>>>
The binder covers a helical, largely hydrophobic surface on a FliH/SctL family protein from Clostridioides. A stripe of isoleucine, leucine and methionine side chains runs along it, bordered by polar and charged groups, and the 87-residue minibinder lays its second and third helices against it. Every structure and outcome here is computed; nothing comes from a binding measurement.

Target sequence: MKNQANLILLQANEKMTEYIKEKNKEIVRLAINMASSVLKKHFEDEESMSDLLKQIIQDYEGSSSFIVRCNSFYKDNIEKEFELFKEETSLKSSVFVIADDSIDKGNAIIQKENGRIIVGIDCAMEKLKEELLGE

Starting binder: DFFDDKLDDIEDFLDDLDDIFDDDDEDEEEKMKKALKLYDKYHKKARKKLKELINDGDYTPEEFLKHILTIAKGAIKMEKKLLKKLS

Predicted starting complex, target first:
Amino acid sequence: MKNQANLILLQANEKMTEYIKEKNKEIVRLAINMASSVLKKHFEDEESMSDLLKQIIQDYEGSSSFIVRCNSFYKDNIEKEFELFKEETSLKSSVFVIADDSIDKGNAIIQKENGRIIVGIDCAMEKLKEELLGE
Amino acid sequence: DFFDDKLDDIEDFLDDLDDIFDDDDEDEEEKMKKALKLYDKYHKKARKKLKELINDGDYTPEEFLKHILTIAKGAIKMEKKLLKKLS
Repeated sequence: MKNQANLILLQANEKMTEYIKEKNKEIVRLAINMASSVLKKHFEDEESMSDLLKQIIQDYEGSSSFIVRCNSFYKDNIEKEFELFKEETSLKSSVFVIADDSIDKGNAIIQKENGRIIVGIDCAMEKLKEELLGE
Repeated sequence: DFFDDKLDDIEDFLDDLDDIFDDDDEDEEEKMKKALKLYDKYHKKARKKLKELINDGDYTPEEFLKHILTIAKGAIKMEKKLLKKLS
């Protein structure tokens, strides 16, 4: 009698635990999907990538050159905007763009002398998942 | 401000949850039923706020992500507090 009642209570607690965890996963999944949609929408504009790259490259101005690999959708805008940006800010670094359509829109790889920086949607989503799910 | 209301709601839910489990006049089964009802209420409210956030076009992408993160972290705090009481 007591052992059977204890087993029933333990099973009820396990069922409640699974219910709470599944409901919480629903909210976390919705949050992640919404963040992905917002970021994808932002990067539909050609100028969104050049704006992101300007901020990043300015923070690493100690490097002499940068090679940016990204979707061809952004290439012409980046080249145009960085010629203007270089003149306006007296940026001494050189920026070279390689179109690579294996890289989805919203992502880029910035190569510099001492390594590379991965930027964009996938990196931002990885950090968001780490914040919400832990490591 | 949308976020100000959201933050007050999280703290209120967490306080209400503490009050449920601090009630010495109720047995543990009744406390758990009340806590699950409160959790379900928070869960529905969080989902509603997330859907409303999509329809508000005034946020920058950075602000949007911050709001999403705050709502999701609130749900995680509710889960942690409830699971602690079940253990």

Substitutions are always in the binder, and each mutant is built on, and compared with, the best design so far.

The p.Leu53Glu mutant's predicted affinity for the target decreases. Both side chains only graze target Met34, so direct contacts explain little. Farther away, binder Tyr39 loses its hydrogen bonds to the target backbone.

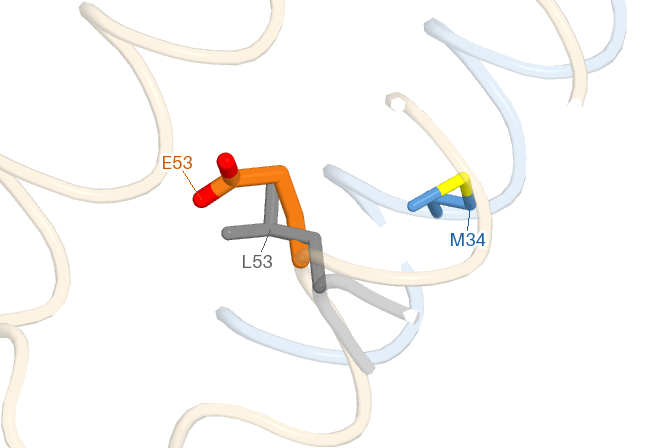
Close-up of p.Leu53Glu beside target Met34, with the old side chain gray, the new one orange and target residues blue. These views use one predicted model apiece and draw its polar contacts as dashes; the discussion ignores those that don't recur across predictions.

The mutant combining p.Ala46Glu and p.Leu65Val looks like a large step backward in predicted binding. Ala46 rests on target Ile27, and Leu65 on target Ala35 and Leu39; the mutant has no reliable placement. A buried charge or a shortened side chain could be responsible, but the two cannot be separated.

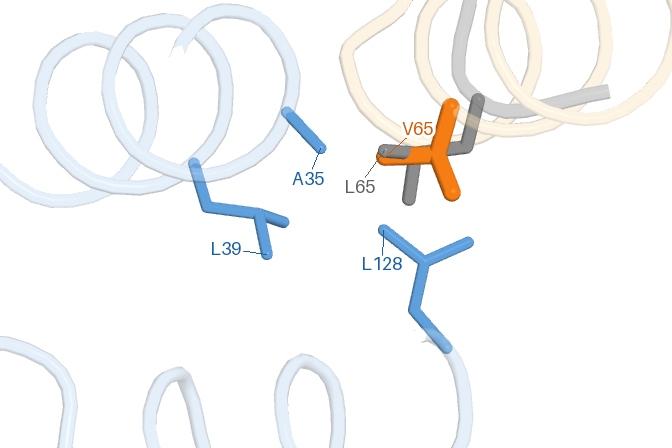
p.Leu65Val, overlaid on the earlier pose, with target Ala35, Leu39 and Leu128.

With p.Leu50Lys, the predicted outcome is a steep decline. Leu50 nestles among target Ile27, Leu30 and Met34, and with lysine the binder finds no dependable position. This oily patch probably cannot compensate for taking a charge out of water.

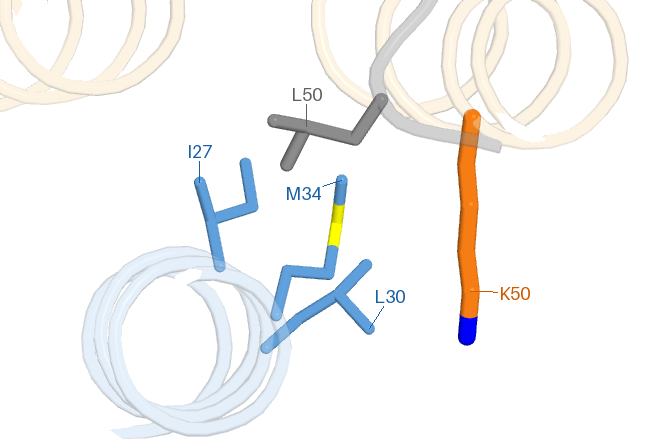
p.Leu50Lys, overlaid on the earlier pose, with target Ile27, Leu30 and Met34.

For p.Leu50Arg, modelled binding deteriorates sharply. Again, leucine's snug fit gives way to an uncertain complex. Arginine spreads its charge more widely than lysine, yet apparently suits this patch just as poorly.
<<<
■ **HOW TO COMPLETE THIS TASK**
Out of the entries, pull every line that mentions "DFFDDKLDDIEDFLDDLDDIFDDDDEDEEEKMKKALKLYDKYHKKARKKLKELINDGDYTPEEFLKHILTIAKGAIKMEKKLLKKLS".

■ **OUTPUT FOR THIS TASK**
Starting binder: DFFDDKLDDIEDFLDDLDDIFDDDDEDEEEKMKKALKLYDKYHKKARKKLKELINDGDYTPEEFLKHILTIAKGAIKMEKKLLKKLS
Amino acid sequence: DFFDDKLDDIEDFLDDLDDIFDDDDEDEEEKMKKALKLYDKYHKKARKKLKELINDGDYTPEEFLKHILTIAKGAIKMEKKLLKKLS
Repeated sequence: DFFDDKLDDIEDFLDDLDDIFDDDDEDEEEKMKKALKLYDKYHKKARKKLKELINDGDYTPEEFLKHILTIAKGAIKMEKKLLKKLS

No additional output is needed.